*About this task*: Take each line below that has "minibinder" and copy it.

*The records*:
^^^^
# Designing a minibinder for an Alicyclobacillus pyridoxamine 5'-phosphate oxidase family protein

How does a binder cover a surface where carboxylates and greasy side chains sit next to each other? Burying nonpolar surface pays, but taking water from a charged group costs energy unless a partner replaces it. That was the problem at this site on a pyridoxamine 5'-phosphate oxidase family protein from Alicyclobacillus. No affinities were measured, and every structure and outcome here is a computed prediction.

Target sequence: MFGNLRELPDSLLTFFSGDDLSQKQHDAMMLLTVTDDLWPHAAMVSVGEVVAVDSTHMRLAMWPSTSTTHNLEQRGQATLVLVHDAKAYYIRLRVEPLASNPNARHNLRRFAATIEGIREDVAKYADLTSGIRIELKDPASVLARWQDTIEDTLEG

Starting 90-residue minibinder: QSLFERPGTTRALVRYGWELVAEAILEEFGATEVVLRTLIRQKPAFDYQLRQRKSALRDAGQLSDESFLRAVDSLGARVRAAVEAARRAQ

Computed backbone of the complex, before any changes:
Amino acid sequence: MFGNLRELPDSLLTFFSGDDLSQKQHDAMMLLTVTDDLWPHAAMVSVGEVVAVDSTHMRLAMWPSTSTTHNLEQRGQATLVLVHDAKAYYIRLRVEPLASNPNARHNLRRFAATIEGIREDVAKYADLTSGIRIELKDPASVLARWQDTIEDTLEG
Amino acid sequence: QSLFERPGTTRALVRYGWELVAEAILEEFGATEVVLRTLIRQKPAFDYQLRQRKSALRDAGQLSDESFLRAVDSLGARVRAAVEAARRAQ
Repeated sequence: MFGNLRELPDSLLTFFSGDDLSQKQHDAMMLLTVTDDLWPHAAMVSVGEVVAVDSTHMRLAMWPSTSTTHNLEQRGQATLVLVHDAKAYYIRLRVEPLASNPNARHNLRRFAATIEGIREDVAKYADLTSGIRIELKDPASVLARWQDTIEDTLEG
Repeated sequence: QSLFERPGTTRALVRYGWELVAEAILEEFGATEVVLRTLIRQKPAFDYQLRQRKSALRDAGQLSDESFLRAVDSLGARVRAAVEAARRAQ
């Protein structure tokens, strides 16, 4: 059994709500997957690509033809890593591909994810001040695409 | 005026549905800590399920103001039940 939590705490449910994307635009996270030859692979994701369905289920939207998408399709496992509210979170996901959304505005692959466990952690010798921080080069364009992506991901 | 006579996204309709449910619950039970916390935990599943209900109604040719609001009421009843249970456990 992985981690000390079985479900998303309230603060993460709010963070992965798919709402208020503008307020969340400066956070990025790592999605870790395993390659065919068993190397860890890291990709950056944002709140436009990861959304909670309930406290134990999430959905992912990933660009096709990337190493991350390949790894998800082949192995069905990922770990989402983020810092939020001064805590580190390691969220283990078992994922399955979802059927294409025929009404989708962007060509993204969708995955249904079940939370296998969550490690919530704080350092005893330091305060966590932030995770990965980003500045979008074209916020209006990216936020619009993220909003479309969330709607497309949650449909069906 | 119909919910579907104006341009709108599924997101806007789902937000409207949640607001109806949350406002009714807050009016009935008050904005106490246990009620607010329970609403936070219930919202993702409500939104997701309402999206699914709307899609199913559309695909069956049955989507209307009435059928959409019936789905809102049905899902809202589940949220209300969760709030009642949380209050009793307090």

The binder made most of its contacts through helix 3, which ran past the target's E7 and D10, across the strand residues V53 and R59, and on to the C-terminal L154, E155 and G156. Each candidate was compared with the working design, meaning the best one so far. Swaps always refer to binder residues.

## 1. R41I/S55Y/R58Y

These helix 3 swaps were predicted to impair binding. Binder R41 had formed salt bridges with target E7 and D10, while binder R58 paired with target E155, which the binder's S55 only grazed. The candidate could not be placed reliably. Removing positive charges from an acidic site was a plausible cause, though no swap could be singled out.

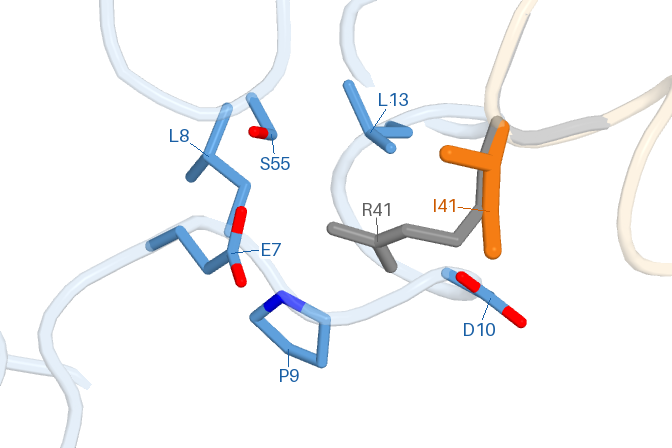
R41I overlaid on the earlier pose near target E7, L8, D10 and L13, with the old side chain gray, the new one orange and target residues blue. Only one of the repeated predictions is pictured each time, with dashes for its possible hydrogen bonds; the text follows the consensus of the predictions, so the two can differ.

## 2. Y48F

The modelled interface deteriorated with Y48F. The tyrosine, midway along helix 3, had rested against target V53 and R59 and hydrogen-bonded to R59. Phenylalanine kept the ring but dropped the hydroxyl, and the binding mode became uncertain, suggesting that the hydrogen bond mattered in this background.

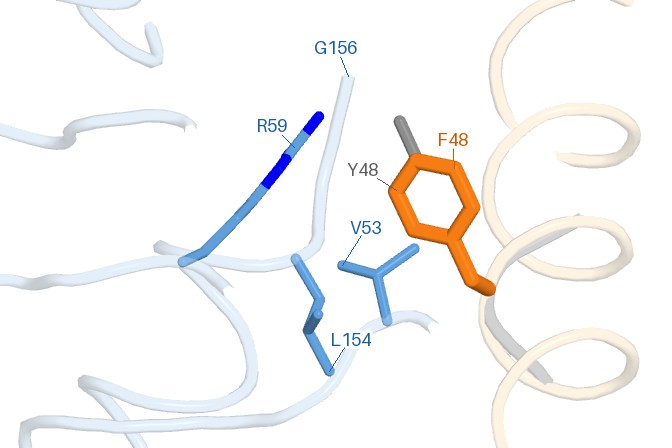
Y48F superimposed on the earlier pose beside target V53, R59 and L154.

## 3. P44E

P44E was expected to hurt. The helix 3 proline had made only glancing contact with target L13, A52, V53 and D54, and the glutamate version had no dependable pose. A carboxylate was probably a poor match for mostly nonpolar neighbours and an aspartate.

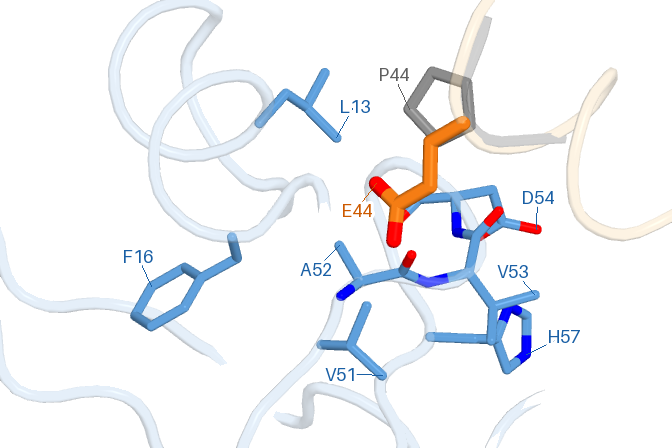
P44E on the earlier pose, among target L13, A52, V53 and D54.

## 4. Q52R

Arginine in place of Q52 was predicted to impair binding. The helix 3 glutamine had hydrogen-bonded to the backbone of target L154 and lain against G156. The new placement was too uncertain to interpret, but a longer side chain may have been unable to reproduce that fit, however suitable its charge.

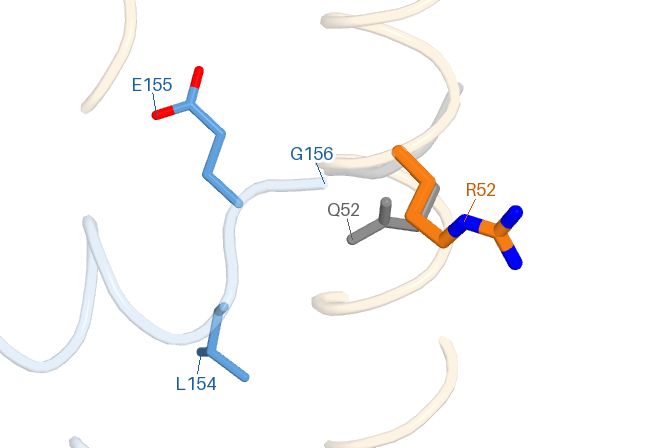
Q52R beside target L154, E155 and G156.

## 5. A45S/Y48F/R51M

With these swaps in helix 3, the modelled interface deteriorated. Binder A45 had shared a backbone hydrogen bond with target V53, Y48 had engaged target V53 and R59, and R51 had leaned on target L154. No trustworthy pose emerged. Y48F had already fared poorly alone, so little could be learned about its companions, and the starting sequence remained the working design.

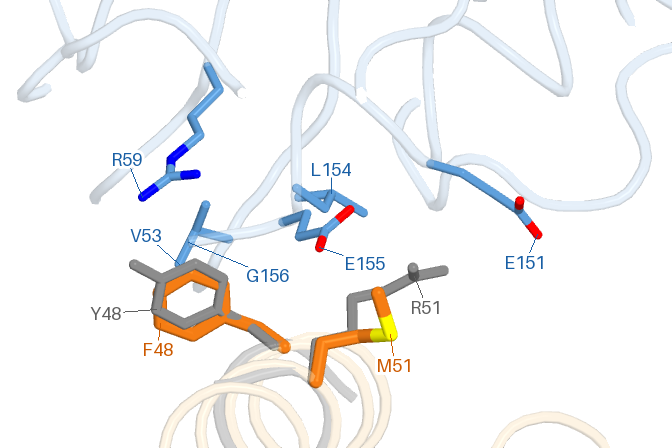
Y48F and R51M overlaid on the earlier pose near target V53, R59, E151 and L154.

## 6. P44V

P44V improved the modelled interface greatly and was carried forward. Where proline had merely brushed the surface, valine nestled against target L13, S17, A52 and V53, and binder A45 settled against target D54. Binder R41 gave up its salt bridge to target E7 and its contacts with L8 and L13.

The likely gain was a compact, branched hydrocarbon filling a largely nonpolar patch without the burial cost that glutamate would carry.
^^^^
*Written response*:
# Designing a minibinder for an Alicyclobacillus pyridoxamine 5'-phosphate oxidase family protein
Starting 90-residue minibinder: QSLFERPGTTRALVRYGWELVAEAILEEFGATEVVLRTLIRQKPAFDYQLRQRKSALRDAGQLSDESFLRAVDSLGARVRAAVEAARRAQ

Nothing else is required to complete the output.